- Knutt in character as Eddie Dawson from the comedy TV series Benidorm
- Born: Robert Andrew Wass 25 November 1945 Sheffield, England
- Died: 25 September 2017 (aged 71) Southern France
- Occupations: Actor, comedian
- Years active: 1961–2017
- Television: Coronation Street (1980–1983) Emmerdale (1995–1997, 2004) Benidorm (2016–2018)
- Spouse: Donna Hartley ​ ​(m. 1986; died 2013)​
- Children: 3

= Bobby Knutt =

English actor and comedian (1945–2017)

Robert Andrew Wass (25 November 1945 – 25 September 2017), known professionally as Bobby Knutt, was an English actor and comedian. He was known throughout his acting career for appearing as Albert Dingle in the ITV soap opera Emmerdale and in Coast to Coast, a film with Lenny Henry, and in his final years for the role of Eddie Dawson in the ITV sitcom Benidorm. Before making his name in British television, he had appeared in another ITV soap opera, Coronation Street, from 1980 to 1983 portraying Ron Sykes.

He was married to athlete Donna Hartley from 1986 until her death in 2013. He died on 25 September 2017 while holidaying in Southern France. His last appearance was in the tenth series of Benidorm; this was the last series of that programme.

==Early life==
Knutt was born in Sheffield. After passing the eleven-plus in 1957, he attended Abbeydale Grammar School in Sheffield. Still at school, he began to perform as a singer in a group called Bob Andrews and the Questors in 1961, switching to another group, the Whirlwinds, in 1963, and in 1964 formed a comedy double act called Pee and Knutt.

==Career==
In 1965 under the stage name of Bobby Knutt he went solo, performing as one of the youngest pro comedians in the country.
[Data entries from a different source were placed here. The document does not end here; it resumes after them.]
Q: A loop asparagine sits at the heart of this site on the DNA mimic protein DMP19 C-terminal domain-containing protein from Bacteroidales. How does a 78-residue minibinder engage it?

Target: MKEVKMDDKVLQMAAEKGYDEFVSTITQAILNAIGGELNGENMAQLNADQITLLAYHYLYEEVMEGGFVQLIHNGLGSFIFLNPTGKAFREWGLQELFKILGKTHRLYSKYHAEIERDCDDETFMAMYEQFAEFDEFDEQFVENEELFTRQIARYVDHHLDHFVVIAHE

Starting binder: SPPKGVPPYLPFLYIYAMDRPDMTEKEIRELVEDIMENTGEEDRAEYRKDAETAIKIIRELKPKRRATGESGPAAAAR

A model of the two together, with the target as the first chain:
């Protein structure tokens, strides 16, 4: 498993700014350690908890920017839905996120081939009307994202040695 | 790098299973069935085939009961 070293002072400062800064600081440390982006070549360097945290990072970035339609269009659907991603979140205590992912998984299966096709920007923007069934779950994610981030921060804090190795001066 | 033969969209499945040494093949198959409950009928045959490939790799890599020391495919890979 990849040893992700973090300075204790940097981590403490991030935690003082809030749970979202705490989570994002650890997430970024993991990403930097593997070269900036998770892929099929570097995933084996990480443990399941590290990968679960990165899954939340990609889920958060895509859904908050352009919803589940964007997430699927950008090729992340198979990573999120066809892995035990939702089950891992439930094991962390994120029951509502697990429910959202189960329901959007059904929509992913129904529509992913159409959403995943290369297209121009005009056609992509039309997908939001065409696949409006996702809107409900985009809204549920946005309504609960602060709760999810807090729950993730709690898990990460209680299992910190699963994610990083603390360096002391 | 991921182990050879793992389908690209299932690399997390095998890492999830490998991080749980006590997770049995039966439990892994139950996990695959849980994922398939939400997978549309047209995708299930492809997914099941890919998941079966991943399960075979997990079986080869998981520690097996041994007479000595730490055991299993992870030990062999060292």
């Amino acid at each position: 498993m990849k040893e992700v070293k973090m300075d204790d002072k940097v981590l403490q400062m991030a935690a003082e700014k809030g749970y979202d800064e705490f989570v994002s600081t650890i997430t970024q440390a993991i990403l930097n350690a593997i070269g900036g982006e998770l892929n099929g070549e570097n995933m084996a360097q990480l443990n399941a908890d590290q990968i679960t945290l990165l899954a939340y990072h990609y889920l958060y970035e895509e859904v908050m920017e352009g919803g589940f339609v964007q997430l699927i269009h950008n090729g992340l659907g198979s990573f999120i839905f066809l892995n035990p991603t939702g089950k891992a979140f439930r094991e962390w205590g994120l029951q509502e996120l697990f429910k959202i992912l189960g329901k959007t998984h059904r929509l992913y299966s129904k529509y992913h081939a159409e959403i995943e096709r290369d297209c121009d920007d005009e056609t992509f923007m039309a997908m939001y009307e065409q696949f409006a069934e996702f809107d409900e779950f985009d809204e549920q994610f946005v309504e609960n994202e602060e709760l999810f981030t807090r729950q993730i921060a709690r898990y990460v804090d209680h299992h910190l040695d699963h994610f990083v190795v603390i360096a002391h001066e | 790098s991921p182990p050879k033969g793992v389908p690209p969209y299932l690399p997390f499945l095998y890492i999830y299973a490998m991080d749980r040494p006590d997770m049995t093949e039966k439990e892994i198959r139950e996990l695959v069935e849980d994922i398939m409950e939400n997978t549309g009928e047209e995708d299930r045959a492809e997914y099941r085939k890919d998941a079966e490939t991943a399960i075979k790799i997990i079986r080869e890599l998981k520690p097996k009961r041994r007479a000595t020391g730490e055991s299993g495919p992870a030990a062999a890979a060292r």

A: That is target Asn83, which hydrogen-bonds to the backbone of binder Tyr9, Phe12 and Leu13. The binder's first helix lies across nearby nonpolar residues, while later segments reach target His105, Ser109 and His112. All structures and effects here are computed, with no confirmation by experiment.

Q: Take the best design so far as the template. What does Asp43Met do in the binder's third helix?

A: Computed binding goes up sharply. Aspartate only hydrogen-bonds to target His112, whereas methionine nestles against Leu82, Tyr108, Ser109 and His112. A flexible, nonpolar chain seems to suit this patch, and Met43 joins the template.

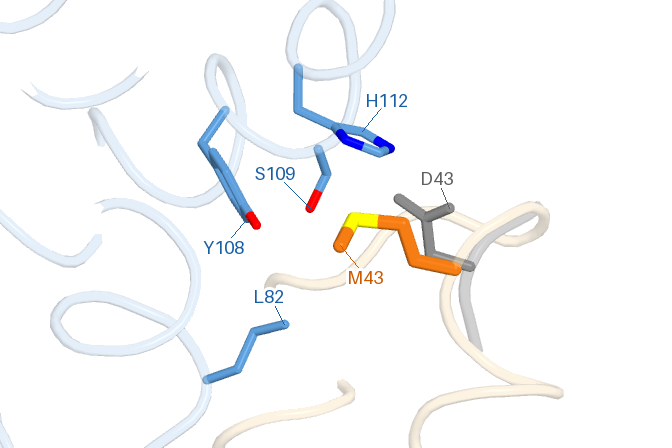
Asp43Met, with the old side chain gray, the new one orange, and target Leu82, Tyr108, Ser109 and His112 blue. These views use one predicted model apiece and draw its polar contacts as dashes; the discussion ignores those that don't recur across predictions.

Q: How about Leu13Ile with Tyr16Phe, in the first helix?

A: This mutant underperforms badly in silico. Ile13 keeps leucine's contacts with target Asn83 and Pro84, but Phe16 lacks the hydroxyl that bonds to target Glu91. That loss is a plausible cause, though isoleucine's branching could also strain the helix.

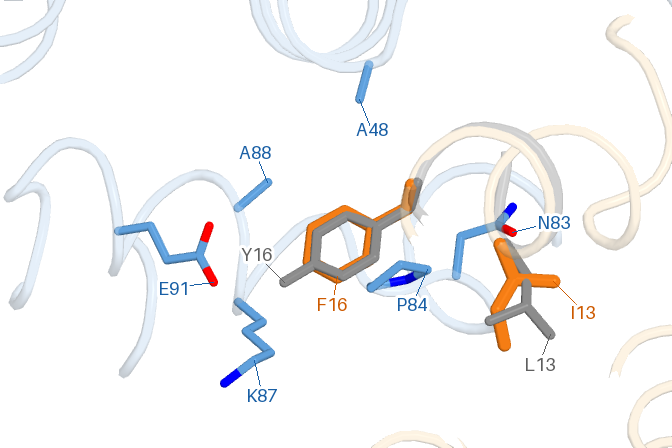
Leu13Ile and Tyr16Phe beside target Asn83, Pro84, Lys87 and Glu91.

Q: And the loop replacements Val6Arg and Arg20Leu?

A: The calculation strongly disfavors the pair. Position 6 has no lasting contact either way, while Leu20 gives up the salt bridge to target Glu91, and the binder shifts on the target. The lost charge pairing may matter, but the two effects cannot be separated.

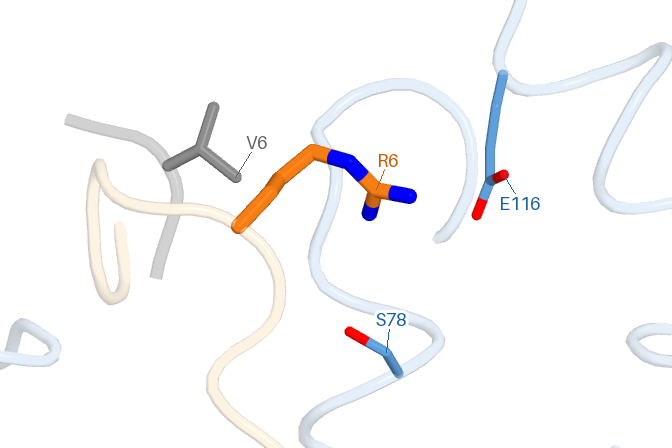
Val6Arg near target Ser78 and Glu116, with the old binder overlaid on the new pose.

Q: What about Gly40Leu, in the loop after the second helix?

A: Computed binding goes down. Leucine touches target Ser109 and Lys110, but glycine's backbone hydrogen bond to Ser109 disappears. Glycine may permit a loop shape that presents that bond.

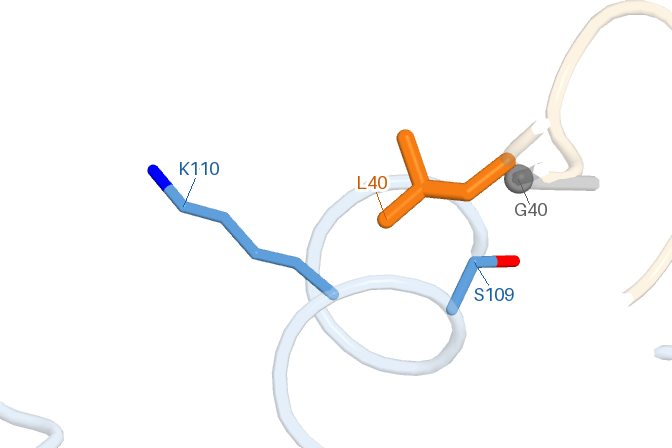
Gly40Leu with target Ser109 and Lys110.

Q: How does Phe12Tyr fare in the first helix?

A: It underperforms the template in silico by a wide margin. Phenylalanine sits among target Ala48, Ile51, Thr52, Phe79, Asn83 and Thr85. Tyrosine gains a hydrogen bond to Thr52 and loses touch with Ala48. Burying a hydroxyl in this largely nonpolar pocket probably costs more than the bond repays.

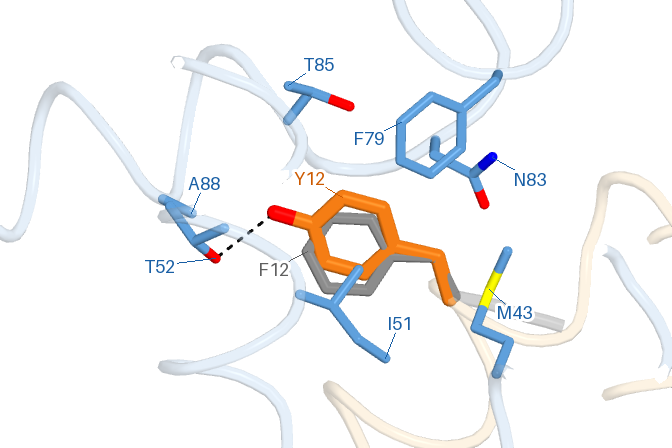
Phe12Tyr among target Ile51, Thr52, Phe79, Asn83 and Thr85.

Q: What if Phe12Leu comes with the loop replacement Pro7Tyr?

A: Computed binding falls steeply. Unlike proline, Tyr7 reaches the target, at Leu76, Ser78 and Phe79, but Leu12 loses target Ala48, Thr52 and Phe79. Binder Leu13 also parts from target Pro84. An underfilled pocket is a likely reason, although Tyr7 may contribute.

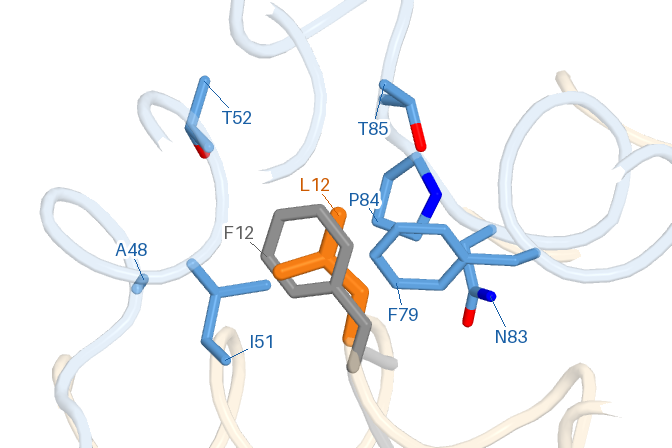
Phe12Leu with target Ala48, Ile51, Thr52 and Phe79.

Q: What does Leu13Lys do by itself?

He was first known nationally for his performances on the Granada Television show The Comedians and The Wheeltappers and Shunters Social Club. He was cast in the lead role in the BBC's The Price of Coal (1977) directed by Ken Loach, allowing him to move beyond stand-up comedy. He acted in many British television comedies and dramas including Last of the Summer Wine, Hetty Wainthropp Investigates, All Creatures Great & Small, Our Friends in the North.

Knutt made two appearances in the Yorkshire Television period drama Heartbeat. His first appearance was as Lord Ashfordley's Game Keeper Harry Price, in the episode Arms and the Man; following which he played wrestling promoter Pat Starr in the episode Thanks to Alfred.

Notably, he starred in soap operas: Emmerdale as Albert Dingle, Coronation Street as garage-owner Ron Sykes, and his last acting role as Eddie Dawson in the sitcom Benidorm.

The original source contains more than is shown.